Data records
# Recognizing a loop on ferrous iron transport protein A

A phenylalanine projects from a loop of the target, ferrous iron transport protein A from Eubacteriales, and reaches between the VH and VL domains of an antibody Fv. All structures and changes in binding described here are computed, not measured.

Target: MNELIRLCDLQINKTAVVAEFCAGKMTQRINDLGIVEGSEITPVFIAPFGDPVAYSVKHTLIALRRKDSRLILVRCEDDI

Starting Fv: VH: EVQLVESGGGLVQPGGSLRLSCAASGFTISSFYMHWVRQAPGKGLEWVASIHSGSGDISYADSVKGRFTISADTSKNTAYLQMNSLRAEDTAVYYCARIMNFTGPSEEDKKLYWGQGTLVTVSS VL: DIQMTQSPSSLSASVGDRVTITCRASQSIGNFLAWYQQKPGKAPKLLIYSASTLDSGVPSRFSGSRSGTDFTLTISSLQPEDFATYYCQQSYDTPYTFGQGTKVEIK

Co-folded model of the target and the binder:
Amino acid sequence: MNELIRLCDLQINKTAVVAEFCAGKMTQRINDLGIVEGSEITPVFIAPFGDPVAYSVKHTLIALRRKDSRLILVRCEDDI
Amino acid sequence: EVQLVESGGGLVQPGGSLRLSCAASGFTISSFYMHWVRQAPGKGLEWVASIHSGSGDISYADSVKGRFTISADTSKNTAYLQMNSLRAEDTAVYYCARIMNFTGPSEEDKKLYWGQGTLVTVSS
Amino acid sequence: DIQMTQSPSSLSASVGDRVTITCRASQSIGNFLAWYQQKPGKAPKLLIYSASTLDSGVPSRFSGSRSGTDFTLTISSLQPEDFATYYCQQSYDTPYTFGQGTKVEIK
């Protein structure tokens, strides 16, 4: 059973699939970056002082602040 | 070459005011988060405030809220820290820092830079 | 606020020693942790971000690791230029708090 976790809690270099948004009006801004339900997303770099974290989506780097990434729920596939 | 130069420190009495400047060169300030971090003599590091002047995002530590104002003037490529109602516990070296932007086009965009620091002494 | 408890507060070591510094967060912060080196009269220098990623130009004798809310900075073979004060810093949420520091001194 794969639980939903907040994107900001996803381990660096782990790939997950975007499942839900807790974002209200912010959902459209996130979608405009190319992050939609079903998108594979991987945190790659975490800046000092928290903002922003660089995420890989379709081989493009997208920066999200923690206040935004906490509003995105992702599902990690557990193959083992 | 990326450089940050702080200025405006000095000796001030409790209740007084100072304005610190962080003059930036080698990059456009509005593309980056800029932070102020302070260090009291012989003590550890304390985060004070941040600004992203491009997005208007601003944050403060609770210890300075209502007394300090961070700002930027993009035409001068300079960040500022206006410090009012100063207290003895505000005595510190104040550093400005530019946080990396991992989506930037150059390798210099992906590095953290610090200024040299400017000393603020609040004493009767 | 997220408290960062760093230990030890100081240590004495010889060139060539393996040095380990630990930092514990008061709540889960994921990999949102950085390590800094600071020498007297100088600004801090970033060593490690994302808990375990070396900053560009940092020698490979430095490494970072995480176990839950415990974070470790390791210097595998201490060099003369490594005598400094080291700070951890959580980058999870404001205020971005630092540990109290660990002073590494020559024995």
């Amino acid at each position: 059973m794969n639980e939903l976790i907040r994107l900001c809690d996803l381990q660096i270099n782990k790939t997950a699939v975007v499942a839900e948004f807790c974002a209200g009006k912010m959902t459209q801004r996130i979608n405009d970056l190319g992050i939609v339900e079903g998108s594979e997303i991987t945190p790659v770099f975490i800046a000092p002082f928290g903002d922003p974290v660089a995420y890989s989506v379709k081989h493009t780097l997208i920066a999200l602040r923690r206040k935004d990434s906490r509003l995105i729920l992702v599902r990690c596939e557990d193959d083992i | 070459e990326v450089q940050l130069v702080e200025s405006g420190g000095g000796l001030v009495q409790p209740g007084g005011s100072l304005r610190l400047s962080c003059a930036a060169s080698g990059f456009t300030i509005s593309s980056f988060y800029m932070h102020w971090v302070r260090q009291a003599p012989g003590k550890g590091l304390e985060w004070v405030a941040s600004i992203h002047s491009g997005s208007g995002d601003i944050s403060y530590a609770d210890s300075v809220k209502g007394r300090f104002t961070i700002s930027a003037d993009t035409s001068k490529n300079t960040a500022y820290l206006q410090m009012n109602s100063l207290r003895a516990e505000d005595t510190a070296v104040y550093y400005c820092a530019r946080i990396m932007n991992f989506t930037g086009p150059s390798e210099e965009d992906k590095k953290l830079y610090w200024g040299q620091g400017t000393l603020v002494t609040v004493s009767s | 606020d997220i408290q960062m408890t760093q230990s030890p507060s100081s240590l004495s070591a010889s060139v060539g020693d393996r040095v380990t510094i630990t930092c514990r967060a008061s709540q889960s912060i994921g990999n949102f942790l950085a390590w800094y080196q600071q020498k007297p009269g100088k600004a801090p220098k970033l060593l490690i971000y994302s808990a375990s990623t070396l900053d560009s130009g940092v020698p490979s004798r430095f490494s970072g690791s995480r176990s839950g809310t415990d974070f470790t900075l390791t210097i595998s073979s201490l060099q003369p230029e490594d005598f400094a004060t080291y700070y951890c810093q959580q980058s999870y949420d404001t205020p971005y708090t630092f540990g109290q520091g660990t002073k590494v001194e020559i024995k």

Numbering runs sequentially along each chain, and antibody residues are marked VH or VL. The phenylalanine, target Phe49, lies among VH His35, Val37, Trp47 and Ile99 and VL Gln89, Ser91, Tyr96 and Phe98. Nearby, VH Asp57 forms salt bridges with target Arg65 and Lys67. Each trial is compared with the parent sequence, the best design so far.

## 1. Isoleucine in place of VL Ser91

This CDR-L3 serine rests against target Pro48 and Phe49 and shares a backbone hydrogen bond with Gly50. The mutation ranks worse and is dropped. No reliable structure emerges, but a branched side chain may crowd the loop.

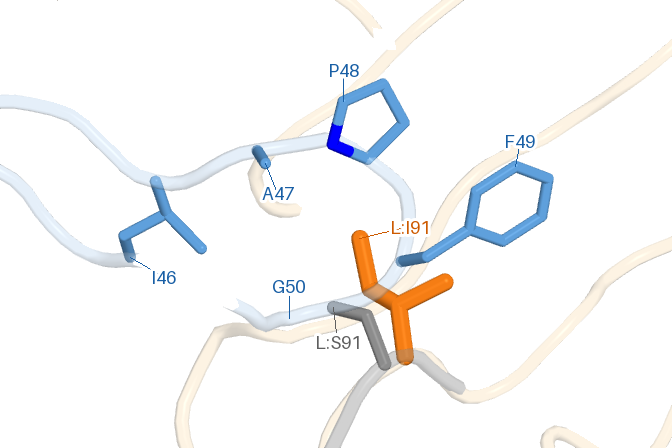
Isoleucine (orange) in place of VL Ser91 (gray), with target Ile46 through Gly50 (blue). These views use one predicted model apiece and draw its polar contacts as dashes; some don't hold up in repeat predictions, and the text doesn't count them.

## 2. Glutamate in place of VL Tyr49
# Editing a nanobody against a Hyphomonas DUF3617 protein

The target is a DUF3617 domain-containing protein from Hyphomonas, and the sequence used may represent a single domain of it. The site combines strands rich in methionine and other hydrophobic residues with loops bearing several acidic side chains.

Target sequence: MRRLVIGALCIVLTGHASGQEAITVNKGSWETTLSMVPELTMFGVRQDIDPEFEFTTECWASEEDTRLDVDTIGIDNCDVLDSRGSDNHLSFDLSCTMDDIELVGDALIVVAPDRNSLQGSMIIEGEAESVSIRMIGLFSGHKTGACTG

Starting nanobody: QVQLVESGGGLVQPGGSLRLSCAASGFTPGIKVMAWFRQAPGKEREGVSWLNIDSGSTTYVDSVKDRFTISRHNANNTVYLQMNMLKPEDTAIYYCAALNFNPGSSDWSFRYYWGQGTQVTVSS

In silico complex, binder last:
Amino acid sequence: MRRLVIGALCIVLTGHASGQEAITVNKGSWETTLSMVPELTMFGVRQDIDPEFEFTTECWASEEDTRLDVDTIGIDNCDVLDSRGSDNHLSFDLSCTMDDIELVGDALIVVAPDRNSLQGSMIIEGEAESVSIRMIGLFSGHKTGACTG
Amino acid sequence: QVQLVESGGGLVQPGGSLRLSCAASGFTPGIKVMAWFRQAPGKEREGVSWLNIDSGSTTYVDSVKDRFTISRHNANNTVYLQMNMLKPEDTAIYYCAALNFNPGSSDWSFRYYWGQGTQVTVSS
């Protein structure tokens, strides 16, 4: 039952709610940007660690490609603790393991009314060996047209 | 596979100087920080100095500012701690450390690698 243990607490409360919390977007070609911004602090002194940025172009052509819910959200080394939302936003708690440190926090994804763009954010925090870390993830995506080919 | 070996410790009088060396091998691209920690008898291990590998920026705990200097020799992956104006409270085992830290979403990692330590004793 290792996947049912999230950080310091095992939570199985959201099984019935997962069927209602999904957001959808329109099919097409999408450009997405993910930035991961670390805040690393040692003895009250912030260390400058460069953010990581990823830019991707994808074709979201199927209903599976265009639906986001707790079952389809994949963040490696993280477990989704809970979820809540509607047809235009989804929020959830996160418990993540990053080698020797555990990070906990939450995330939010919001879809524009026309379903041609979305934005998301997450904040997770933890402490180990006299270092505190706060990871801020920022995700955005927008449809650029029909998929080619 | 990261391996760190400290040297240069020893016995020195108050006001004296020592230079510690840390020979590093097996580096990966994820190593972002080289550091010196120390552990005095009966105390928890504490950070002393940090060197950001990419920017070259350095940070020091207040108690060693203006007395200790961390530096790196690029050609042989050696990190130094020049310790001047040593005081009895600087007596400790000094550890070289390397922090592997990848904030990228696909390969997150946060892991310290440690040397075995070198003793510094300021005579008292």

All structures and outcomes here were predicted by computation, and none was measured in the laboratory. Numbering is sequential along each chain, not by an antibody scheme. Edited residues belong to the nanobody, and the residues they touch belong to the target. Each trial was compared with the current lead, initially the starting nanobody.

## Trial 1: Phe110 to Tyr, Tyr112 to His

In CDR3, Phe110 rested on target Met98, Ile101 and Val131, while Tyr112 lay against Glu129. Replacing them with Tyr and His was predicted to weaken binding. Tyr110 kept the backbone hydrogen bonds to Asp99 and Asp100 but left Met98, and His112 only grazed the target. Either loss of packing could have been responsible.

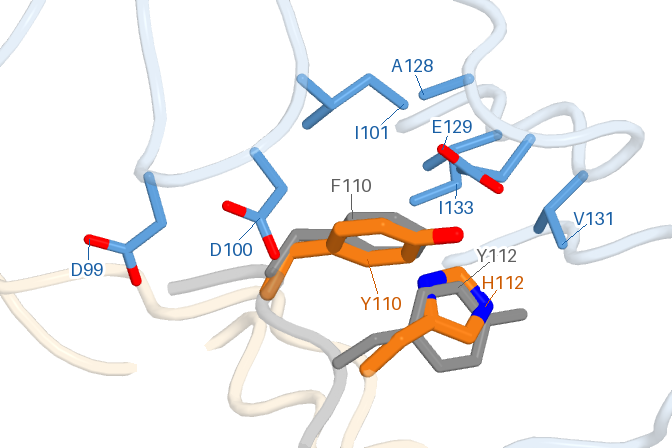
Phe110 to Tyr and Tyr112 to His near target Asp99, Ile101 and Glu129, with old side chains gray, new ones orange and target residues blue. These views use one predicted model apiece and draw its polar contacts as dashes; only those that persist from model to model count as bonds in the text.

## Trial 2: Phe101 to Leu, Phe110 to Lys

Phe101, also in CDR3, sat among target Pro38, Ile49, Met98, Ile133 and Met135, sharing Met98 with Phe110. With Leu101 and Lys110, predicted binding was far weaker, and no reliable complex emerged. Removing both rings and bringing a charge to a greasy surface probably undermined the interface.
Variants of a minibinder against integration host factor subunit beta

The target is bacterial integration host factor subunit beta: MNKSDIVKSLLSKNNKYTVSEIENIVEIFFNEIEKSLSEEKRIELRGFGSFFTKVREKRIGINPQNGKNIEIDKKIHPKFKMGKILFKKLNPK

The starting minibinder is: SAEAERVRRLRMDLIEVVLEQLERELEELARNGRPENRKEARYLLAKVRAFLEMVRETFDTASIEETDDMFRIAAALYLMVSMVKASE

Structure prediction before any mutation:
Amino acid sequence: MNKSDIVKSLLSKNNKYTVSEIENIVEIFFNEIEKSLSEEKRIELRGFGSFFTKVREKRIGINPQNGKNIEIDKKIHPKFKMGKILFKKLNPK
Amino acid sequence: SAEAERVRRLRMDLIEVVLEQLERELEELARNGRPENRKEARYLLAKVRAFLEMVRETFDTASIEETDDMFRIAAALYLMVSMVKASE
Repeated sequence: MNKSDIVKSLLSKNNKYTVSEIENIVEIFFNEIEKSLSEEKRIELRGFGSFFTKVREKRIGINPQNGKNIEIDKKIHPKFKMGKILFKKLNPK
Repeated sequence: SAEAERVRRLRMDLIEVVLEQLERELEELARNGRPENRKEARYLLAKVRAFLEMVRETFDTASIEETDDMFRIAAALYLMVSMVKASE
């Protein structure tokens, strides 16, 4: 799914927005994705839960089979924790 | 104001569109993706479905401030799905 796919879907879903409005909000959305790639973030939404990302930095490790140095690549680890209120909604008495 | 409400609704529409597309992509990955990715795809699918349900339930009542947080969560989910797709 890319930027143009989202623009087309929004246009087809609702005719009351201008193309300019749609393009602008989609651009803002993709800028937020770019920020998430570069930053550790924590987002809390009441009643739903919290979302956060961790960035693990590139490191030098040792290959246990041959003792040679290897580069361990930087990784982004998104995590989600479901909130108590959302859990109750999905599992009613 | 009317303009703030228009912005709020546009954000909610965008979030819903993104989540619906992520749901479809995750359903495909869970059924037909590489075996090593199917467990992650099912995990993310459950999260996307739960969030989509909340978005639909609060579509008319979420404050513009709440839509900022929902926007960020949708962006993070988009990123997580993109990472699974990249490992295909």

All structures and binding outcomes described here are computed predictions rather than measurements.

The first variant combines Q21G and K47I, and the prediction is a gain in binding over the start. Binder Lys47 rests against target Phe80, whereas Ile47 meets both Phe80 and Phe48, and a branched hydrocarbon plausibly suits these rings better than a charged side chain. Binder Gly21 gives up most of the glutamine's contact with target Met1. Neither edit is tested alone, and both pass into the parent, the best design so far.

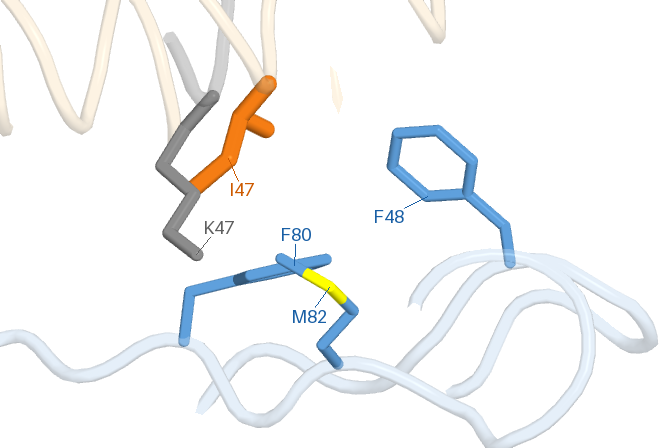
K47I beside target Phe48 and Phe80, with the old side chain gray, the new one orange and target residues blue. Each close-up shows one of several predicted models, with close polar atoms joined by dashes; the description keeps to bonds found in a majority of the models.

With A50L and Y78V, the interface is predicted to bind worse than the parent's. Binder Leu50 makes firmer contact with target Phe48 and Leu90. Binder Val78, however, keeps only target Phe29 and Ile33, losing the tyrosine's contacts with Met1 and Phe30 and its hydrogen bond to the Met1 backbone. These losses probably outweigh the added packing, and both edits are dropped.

[Task statement]
Your answer should be the lines of the records that hold the string "transport".

[Written answer]
# Recognizing a loop on ferrous iron transport protein A
A phenylalanine projects from a loop of the target, ferrous iron transport protein A from Eubacteriales, and reaches between the VH and VL domains of an antibody Fv. All structures and changes in binding described here are computed, not measured.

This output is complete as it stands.